May directly influence estrogen receptors, but only the beta subunit (not associated with classical effects of estrogen) and is quite weak at doing so; influences on circulating estrogen level is either a reduction or no effect but there is minimal evidence looking at this interaction
Topical application of 25mg 7-keto for 8 days has failed to significantly modify serum levels of the alpha metabolite (7α-hydroxyDHEA) while an acute increase in serum 7β-hydroxyDHEA was noted throughout treatment, with the latter normalizing on day 16 (first measurement day 9, the day after supplement cessation).
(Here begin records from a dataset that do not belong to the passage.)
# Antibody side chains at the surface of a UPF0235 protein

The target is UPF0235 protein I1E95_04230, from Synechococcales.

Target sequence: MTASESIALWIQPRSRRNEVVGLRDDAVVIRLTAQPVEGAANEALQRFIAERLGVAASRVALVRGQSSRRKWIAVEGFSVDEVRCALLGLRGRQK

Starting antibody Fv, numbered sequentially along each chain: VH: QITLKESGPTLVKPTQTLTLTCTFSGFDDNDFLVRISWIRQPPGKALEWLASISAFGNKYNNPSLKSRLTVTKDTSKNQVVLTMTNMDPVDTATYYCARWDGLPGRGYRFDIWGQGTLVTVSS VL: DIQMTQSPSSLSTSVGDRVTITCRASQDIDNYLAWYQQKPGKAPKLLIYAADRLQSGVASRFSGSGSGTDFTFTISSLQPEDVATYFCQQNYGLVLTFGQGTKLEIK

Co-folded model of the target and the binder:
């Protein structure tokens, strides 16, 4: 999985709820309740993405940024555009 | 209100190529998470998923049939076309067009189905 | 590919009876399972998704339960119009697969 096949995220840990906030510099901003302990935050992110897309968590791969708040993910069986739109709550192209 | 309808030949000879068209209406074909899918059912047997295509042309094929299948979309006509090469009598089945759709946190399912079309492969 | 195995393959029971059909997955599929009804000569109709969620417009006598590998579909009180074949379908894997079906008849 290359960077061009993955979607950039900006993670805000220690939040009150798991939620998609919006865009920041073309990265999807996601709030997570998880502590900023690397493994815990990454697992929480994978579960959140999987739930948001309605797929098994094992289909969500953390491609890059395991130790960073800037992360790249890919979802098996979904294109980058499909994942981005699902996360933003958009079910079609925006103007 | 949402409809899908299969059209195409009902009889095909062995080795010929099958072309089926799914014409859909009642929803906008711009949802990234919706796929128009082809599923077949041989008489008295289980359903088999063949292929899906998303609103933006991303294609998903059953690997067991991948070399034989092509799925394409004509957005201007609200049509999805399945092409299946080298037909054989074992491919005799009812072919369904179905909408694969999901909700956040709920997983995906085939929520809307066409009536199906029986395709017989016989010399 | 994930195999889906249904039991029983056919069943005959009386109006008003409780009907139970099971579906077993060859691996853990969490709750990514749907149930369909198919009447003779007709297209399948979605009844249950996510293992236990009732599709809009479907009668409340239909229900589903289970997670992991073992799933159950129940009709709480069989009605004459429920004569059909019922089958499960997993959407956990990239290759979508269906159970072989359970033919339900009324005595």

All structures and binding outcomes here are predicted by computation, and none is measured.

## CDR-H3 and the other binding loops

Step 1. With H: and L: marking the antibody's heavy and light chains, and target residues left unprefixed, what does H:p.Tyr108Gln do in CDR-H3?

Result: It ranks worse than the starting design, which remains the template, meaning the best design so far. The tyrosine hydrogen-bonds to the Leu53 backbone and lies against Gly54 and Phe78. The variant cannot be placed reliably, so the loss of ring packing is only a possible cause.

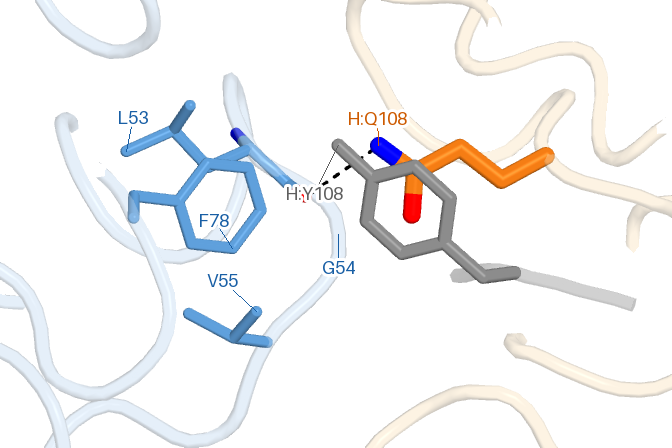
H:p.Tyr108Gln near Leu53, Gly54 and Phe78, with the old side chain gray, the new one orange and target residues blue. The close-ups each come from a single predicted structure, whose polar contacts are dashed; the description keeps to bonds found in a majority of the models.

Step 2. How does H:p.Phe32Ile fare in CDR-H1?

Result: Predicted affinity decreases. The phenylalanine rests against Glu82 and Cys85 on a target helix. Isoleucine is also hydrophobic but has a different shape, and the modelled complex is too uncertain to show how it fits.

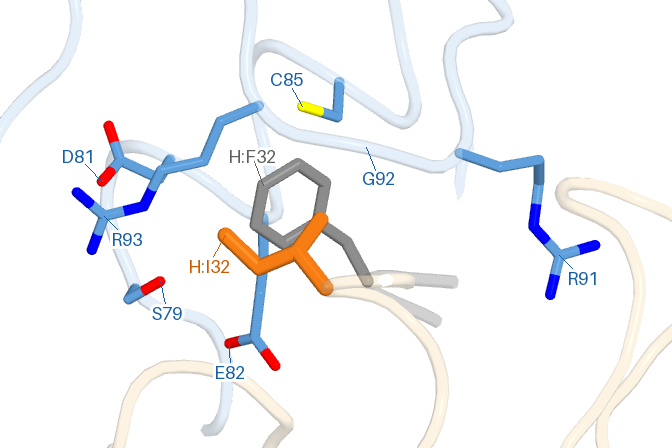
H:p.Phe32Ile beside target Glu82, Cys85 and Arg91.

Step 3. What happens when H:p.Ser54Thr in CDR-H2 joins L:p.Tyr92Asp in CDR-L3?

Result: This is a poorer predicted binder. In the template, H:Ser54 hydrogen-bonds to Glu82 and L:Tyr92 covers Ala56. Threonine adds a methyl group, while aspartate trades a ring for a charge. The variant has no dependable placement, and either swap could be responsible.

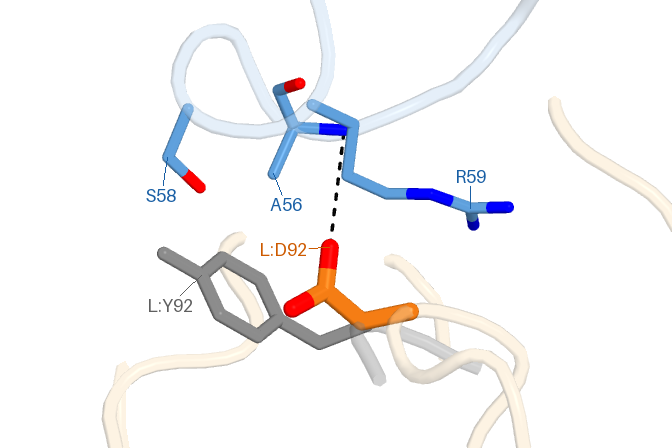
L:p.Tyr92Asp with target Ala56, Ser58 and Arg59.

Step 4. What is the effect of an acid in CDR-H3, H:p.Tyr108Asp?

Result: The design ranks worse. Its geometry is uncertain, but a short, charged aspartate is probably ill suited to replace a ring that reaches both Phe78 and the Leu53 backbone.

This study also noted no significant influence on serum DHEA nor DHEA sulfate.
Sex Hormone Binding Globulin (SHBG) is a globulin that binds to and inactives both estrogen and testosterone, and has a role in regulating steroid metabolism in vivo.
Sex-Hormone Binding Globulin also decreased in the latter portion of the experiment (day 51, 72, and 100) despite no significant influence during treatment.
7-Keto at 25mg daily has been shown to increase circulating Thyroid stimulating hormone (TSH) and both active thyroid hormones (T3 and T4) 5-9 days following topical application of 7-keto cream, with effects lasting for up to 2 weeks after cessation. There was high inter-individual differences seen, with youth having greater circulating levels.
One study using 8 weeks of supplementation of 200mg 7-Keto noted that supplementation was associated with an increase in T3 by 17.88ng/dL while placebo increased T3 by 2.75ng/dL while both T4 and TSH were unaffected after 8 weeks.
7-keto supplementation may have a small enhancement on thyroid hormones
Application of 25mg 7-keto via cream for 8 days in otherwise healthy males has been associated with a reduction in Luteinizing Hormone (LH) by 46% and Follicle Stimulating Hormone (FSH) by 25% when measured the day after the cream was starting to be appled, but were not reliably reduced in 100 days of followup (with a slight increase in FSH on day 100).
7-Keto does not appear to be associated with side-effects at up to doses of 200mg daily for 4 weeks in otherwise healthy young males.